*Activity:*
Using only the entries below, output the lines starting at the one containing "Designer: The pair" and ending at the one containing "Interviewer: Take Ile3Tyr, Val5Ile", exactly and inclusive of both, omitting the pictures.

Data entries
• • • • •

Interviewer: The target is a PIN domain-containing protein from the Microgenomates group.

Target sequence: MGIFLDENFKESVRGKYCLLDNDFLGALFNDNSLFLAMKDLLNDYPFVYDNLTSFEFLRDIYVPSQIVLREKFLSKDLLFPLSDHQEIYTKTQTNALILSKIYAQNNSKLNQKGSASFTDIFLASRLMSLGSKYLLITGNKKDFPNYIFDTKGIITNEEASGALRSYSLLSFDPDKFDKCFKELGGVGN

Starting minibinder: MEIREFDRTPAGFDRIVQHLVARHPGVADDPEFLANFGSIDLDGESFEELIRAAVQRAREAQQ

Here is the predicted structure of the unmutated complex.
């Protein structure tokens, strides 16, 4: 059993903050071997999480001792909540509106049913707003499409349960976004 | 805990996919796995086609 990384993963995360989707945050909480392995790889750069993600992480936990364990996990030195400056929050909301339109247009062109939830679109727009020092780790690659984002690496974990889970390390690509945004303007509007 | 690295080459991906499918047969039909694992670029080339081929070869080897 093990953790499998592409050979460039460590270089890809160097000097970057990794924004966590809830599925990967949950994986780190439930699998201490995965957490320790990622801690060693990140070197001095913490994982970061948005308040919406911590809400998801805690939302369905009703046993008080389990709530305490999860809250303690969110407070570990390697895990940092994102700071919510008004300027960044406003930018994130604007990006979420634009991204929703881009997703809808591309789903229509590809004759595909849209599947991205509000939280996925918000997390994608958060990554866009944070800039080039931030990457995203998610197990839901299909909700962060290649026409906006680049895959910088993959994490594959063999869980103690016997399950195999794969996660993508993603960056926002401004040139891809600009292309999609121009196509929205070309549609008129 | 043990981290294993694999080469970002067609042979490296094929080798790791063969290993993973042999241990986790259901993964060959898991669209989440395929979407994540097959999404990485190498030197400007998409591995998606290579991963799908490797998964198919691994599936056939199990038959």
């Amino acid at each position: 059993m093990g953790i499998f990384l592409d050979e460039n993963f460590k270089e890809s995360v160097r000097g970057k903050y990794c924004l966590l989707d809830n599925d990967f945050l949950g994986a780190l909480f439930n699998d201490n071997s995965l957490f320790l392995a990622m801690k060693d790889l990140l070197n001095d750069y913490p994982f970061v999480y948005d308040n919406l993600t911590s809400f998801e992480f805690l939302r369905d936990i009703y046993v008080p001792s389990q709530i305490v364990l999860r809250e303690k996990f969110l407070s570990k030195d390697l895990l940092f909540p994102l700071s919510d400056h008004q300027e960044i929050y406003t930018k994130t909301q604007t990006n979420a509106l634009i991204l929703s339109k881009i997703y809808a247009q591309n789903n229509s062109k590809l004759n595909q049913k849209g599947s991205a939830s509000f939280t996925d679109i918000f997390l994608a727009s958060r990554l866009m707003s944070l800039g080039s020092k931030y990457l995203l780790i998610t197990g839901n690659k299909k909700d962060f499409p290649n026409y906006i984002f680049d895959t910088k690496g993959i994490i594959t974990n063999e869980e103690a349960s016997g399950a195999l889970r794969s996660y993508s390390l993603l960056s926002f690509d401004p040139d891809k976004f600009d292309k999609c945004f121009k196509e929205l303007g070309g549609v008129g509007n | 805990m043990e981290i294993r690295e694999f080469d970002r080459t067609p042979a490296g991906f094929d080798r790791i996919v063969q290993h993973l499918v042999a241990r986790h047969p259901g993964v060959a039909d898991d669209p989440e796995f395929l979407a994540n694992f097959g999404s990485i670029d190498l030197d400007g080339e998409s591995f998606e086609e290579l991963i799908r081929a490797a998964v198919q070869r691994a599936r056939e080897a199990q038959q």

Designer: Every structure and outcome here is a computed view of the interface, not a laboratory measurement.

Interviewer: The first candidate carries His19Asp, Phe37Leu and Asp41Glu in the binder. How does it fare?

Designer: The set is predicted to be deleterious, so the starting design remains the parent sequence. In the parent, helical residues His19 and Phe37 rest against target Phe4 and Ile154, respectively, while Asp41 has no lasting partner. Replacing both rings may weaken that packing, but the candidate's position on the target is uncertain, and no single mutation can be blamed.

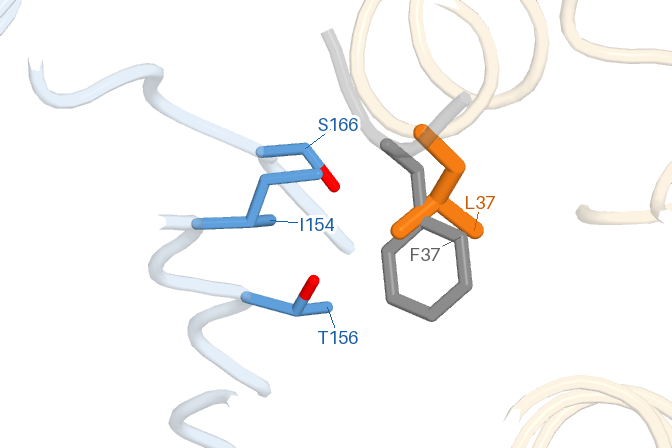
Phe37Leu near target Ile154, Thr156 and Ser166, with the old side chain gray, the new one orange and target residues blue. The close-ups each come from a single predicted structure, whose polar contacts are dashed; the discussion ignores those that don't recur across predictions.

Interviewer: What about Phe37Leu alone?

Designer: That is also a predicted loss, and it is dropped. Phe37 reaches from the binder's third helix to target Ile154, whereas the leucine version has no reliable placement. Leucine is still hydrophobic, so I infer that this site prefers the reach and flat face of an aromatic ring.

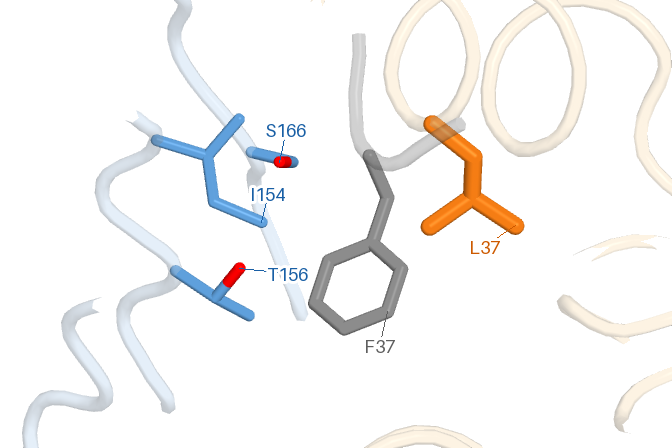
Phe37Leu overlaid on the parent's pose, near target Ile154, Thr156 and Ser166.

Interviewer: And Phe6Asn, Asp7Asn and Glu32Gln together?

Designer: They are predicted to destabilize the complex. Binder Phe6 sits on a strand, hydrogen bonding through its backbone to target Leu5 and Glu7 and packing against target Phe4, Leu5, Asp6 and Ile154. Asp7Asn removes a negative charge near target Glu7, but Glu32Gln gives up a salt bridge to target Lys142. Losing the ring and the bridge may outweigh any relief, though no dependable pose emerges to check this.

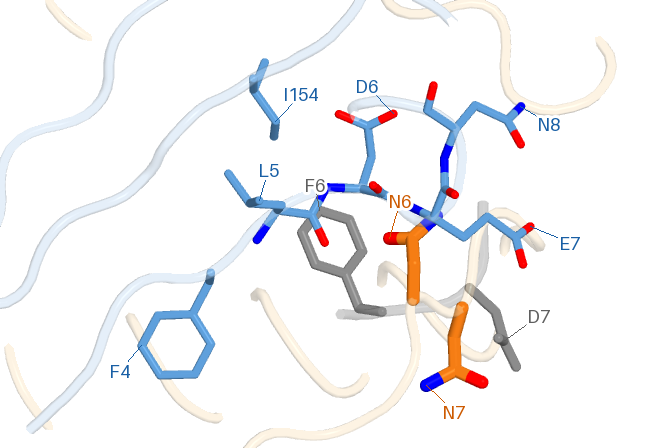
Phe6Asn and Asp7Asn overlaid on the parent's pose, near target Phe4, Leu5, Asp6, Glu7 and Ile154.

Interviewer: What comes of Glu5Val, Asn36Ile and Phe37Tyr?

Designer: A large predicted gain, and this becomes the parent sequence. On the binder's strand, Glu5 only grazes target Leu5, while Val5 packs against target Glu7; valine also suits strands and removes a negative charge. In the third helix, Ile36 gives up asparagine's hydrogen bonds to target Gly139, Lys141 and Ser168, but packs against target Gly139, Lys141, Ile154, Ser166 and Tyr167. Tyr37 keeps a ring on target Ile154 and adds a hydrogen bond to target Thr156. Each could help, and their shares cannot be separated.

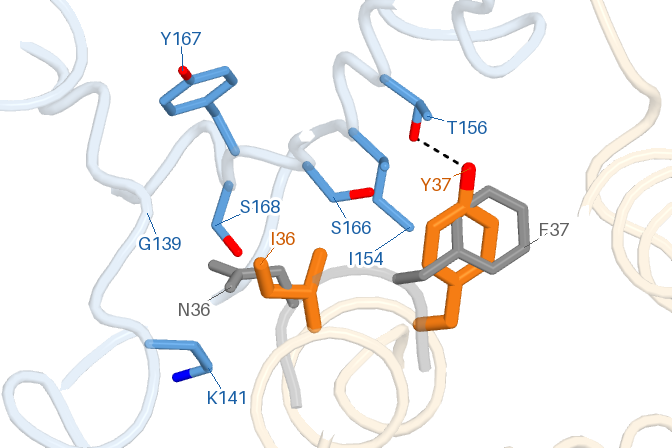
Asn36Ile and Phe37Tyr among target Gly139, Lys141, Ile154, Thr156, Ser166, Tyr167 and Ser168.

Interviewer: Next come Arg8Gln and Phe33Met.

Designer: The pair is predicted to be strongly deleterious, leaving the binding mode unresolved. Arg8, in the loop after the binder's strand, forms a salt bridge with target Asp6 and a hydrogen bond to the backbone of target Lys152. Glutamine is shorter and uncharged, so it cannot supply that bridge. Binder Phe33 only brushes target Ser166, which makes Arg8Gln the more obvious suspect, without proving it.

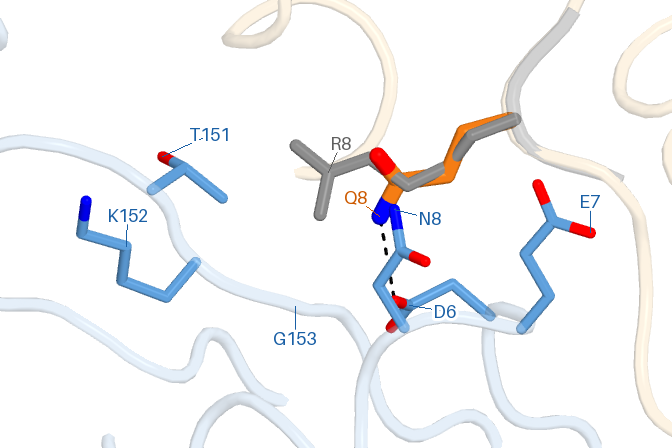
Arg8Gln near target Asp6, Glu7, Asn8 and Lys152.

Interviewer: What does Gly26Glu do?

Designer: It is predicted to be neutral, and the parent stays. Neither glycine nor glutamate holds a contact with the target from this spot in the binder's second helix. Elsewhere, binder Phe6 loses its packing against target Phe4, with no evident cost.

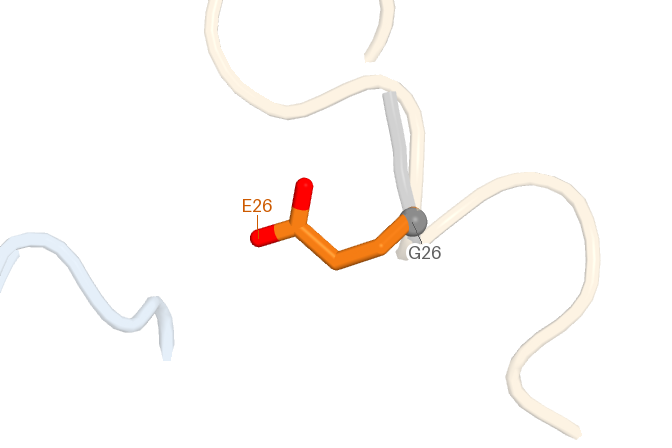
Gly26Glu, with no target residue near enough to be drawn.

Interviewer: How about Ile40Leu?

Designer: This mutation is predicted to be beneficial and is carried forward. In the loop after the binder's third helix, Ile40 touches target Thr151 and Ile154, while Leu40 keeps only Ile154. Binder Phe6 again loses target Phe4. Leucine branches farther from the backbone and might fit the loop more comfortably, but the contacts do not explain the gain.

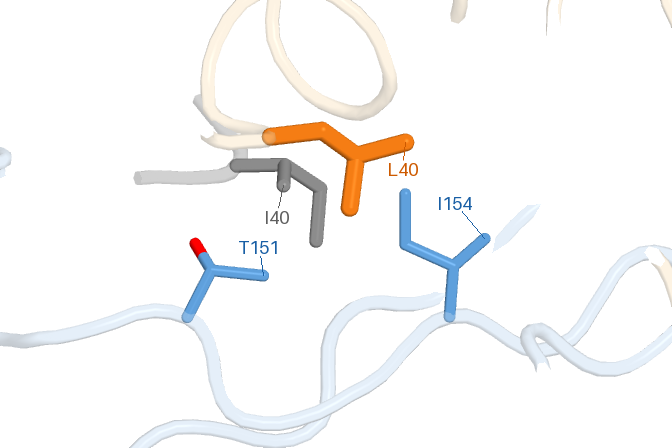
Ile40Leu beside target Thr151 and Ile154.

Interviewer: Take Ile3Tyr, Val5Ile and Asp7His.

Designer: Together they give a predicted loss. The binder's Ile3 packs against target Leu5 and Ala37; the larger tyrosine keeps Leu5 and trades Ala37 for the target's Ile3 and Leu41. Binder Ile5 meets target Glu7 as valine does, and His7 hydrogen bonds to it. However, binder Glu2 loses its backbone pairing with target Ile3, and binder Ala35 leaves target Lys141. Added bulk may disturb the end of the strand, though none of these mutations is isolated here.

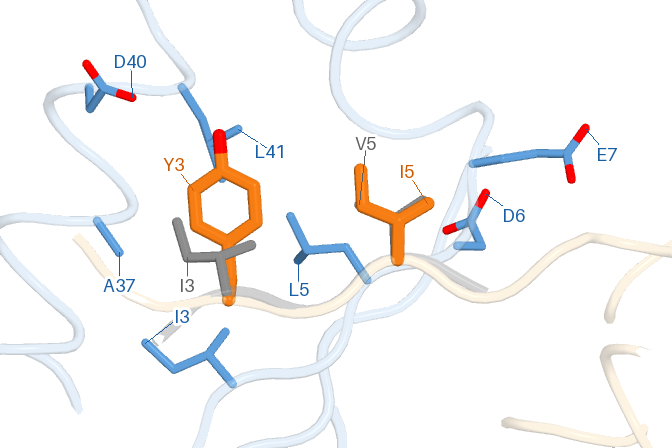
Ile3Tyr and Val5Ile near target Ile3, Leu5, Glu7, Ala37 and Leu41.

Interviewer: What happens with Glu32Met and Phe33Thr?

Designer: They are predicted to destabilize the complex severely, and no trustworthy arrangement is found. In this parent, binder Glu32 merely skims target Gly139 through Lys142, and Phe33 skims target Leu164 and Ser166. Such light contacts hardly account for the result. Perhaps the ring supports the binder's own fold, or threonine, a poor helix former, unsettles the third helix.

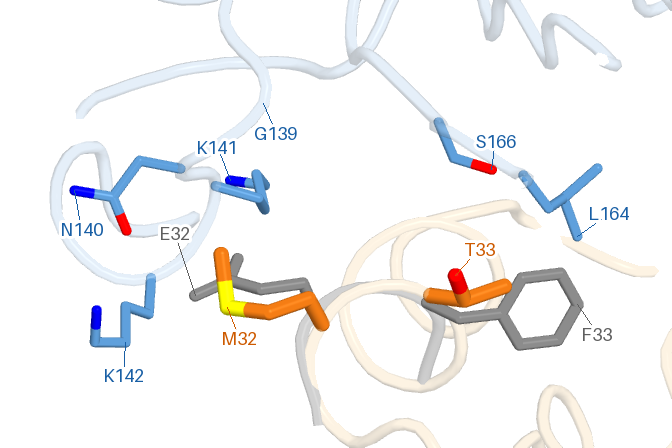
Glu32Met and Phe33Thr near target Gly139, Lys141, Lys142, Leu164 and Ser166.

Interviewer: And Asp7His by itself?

• • • • •

*Output below:*
Designer: The pair is predicted to be strongly deleterious, leaving the binding mode unresolved. Arg8, in the loop after the binder's strand, forms a salt bridge with target Asp6 and a hydrogen bond to the backbone of target Lys152. Glutamine is shorter and uncharged, so it cannot supply that bridge. Binder Phe33 only brushes target Ser166, which makes Arg8Gln the more obvious suspect, without proving it.

Arg8Gln near target Asp6, Glu7, Asn8 and Lys152.

Interviewer: What does Gly26Glu do?

Designer: It is predicted to be neutral, and the parent stays. Neither glycine nor glutamate holds a contact with the target from this spot in the binder's second helix. Elsewhere, binder Phe6 loses its packing against target Phe4, with no evident cost.

Gly26Glu, with no target residue near enough to be drawn.

Interviewer: How about Ile40Leu?

Designer: This mutation is predicted to be beneficial and is carried forward. In the loop after the binder's third helix, Ile40 touches target Thr151 and Ile154, while Leu40 keeps only Ile154. Binder Phe6 again loses target Phe4. Leucine branches farther from the backbone and might fit the loop more comfortably, but the contacts do not explain the gain.

Ile40Leu beside target Thr151 and Ile154.

Interviewer: Take Ile3Tyr, Val5Ile and Asp7His.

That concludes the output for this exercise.